Taken together, the woes and the blessings of the Sermon on the Plain boil down to one very frightening, very important question: What if all of this unprecedented material and physical prosperity isn’t as great as we think it is? What if it’s an illusion? What if it’s a trap? What if the things that we think make us free, that we think make us blessed, are the very things that blind us—both to spiritual reality and to our neighbor in his need?

Because if we put our trust in our health, we will all someday lose our health. If we put our trust in our money, we will all someday lose our money. If we put our trust in our family, our friends, our community, these things too shall one day pass away. And every serious religious tradition has pointed out that there is no use putting our faith in temporary, fleeting things, because that way leads only to suffering and disappointment.

Woe unto you when you’re rich and you’re full and you’re laughing and you’re popular and you think that it’s all going to last. As if the praise of this world meant something. As if money were the god who would not fail. Such houses are built upon sand, Jesus says. And when the storm comes, it will all wash away. Woe unto you. Beware. Be warned.

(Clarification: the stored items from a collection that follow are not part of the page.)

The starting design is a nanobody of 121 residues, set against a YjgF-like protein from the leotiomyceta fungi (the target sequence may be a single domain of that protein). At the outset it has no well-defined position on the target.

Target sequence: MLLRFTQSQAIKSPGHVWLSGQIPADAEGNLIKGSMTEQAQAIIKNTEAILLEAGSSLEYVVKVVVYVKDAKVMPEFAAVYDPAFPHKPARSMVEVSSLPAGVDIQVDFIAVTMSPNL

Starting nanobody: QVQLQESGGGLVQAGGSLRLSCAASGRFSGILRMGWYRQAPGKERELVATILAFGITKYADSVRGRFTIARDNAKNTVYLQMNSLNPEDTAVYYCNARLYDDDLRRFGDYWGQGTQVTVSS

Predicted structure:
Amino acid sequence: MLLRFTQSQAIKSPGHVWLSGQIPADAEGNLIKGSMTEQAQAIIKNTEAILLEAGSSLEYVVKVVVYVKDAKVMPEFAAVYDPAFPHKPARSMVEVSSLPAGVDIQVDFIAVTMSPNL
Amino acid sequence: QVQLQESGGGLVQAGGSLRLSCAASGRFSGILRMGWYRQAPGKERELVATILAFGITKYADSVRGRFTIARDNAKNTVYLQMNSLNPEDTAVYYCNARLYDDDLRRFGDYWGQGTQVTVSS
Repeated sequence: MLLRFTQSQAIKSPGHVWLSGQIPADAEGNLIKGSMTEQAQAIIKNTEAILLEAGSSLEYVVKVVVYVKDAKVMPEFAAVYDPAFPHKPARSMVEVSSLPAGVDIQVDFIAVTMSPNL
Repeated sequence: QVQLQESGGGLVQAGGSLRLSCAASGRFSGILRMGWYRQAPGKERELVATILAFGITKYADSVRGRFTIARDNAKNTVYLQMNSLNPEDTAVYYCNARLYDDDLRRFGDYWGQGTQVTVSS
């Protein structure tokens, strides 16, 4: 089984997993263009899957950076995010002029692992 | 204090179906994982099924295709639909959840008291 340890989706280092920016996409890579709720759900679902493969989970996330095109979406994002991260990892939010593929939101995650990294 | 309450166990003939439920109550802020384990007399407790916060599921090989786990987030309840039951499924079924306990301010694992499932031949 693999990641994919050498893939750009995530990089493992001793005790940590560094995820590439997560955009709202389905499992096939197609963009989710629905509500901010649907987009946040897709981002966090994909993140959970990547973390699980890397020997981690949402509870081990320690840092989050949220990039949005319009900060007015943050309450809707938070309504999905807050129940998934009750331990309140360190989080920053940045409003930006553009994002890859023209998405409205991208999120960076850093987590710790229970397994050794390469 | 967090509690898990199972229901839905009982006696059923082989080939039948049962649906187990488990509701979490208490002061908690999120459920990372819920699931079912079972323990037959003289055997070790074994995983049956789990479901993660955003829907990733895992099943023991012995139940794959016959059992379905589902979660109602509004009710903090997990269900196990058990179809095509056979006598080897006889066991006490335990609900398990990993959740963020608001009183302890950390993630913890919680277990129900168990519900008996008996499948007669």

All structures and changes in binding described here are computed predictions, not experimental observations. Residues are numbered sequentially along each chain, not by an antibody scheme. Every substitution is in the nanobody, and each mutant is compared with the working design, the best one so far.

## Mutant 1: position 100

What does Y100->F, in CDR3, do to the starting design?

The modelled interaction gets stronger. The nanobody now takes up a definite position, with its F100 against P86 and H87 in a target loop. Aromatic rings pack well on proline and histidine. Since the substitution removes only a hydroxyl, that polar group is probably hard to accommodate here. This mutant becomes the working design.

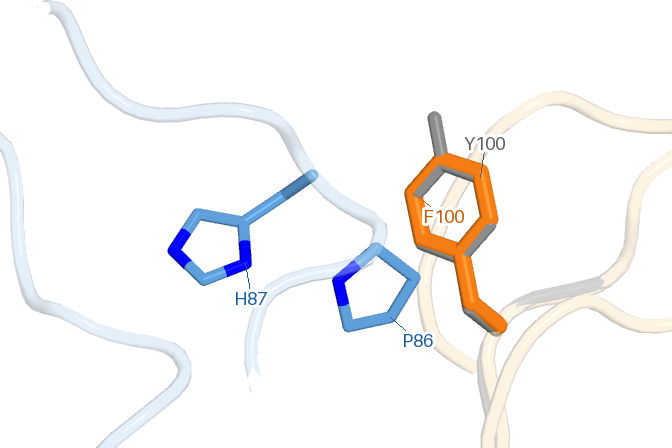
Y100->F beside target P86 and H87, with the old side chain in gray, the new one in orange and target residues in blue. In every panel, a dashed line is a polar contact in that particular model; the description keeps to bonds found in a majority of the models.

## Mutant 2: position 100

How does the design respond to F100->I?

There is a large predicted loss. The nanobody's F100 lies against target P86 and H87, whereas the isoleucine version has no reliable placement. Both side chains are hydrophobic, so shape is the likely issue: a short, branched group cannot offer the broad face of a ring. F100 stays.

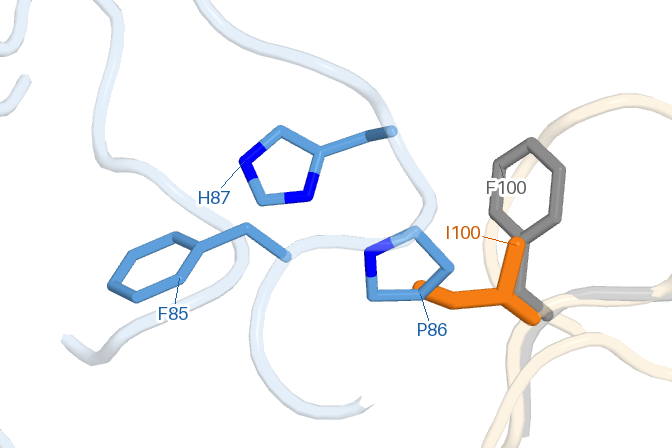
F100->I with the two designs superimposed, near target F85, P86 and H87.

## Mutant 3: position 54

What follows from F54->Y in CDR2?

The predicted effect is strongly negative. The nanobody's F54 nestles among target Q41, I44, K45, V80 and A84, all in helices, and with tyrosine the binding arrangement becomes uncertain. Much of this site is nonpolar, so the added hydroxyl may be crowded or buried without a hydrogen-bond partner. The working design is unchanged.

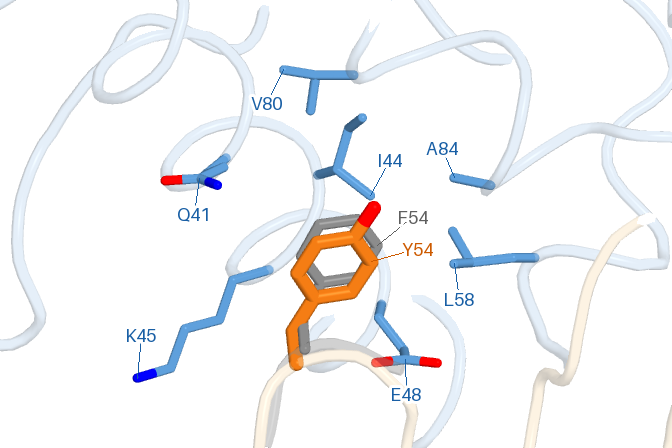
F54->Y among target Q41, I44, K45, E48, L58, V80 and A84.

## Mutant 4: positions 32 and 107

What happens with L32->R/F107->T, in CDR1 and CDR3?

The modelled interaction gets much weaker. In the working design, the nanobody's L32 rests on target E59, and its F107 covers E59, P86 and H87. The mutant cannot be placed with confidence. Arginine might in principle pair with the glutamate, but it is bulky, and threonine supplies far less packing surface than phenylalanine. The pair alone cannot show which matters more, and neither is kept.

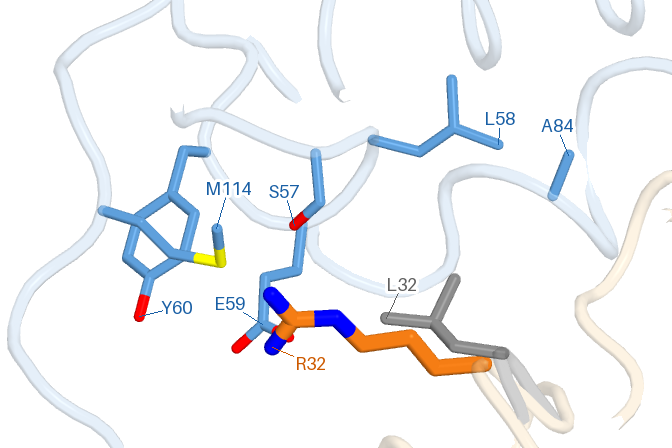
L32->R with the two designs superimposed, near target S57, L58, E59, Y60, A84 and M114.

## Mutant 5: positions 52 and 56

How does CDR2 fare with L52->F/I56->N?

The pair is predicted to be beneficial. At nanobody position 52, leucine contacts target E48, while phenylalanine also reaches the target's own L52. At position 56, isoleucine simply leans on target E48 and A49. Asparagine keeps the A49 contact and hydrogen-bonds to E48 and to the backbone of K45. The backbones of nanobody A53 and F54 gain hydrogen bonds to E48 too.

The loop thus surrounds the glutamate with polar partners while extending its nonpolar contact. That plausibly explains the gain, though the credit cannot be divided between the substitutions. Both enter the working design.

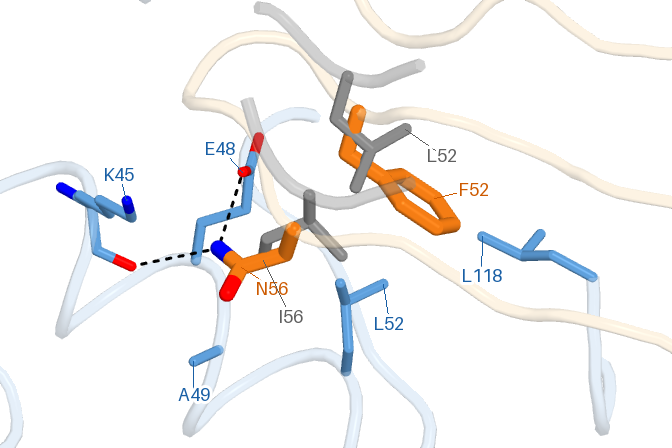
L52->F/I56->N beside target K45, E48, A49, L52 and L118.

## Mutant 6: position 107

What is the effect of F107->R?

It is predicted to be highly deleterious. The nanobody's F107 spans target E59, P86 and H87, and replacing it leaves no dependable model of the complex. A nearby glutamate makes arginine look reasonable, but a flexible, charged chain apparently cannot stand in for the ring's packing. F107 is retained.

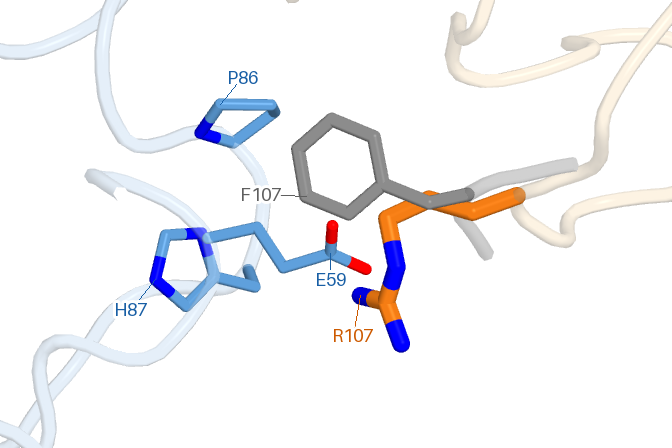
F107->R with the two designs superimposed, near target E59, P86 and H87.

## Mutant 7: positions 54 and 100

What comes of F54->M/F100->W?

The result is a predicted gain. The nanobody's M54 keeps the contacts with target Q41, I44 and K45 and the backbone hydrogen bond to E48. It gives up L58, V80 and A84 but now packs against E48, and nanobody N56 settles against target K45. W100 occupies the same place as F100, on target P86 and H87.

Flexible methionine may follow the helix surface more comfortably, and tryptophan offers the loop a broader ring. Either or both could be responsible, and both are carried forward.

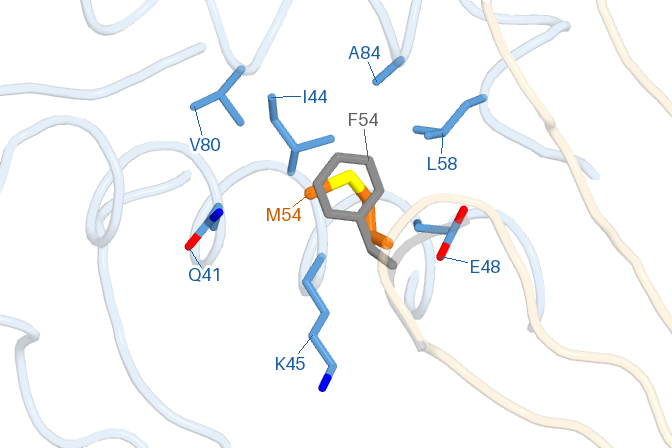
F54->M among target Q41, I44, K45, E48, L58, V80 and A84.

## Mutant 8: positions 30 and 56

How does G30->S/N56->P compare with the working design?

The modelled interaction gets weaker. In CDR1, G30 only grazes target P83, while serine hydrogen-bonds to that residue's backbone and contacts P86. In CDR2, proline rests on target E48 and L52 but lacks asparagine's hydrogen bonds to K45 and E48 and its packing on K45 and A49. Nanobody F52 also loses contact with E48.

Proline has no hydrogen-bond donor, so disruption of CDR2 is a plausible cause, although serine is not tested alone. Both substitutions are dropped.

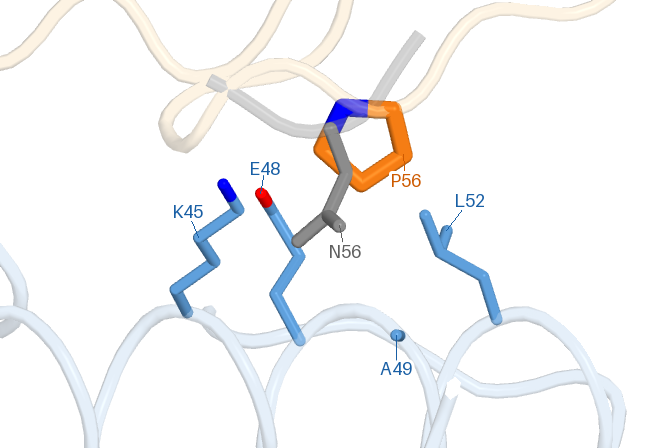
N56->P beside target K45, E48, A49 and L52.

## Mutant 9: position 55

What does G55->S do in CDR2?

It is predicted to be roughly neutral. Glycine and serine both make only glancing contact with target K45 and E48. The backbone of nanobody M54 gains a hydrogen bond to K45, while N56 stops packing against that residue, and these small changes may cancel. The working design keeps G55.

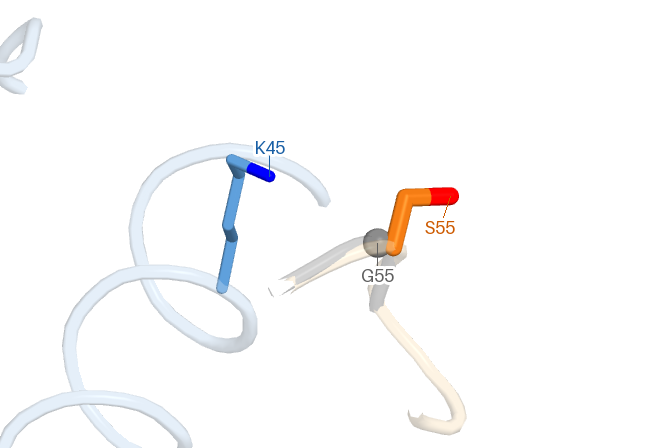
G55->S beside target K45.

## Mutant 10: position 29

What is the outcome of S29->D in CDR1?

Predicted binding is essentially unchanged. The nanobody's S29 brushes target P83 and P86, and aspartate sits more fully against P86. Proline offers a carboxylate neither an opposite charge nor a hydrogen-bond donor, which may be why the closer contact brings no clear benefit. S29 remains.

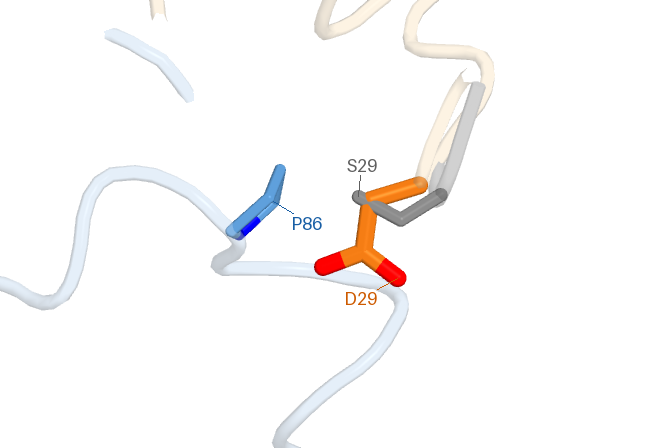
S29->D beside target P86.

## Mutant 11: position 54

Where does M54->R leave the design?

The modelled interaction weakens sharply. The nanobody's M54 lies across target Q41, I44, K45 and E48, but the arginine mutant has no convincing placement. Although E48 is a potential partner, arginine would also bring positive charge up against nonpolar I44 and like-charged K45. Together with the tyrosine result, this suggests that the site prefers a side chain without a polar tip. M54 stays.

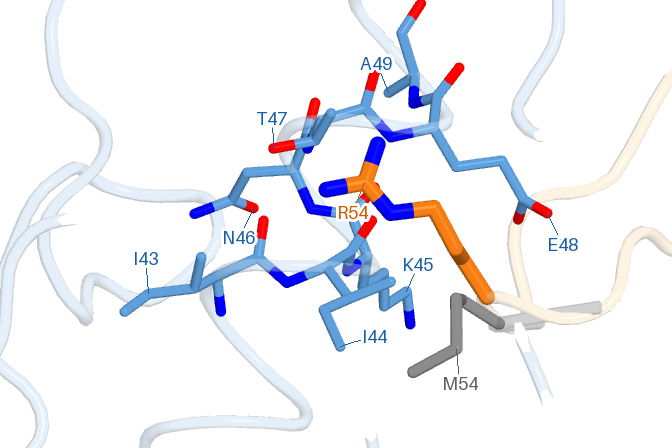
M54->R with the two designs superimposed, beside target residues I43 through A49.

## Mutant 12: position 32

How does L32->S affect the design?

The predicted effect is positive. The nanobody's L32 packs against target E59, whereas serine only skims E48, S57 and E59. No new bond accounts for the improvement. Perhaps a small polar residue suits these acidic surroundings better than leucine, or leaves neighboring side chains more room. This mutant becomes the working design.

Jesus is not saying that health is bad, that wealth is bad. Otherwise He wouldn’t be giving these people health and wholeness and healing and blessing. Of course these are good things! But they are not first things. We cannot place our faith in them as if they will not fail us, because they will. Rather, seek ye first the Kingdom of God, and the rest shall be added unto you. Build your house on the rock.

Have faith in the One who does not pass away, who is not fickle, who will never fail you. And that is the eternal love of God in Christ Jesus our Lord. Keep your eyes open to that which truly is a blessing: selfless love, open mercy, a strong, daring, and dauntless faith. And woe be unto us when we look at riches and opulence and ease and fame—and pretend as though they meant anything at all.

In the Name of the Father and of the +Son and of the Holy Spirit. Amen.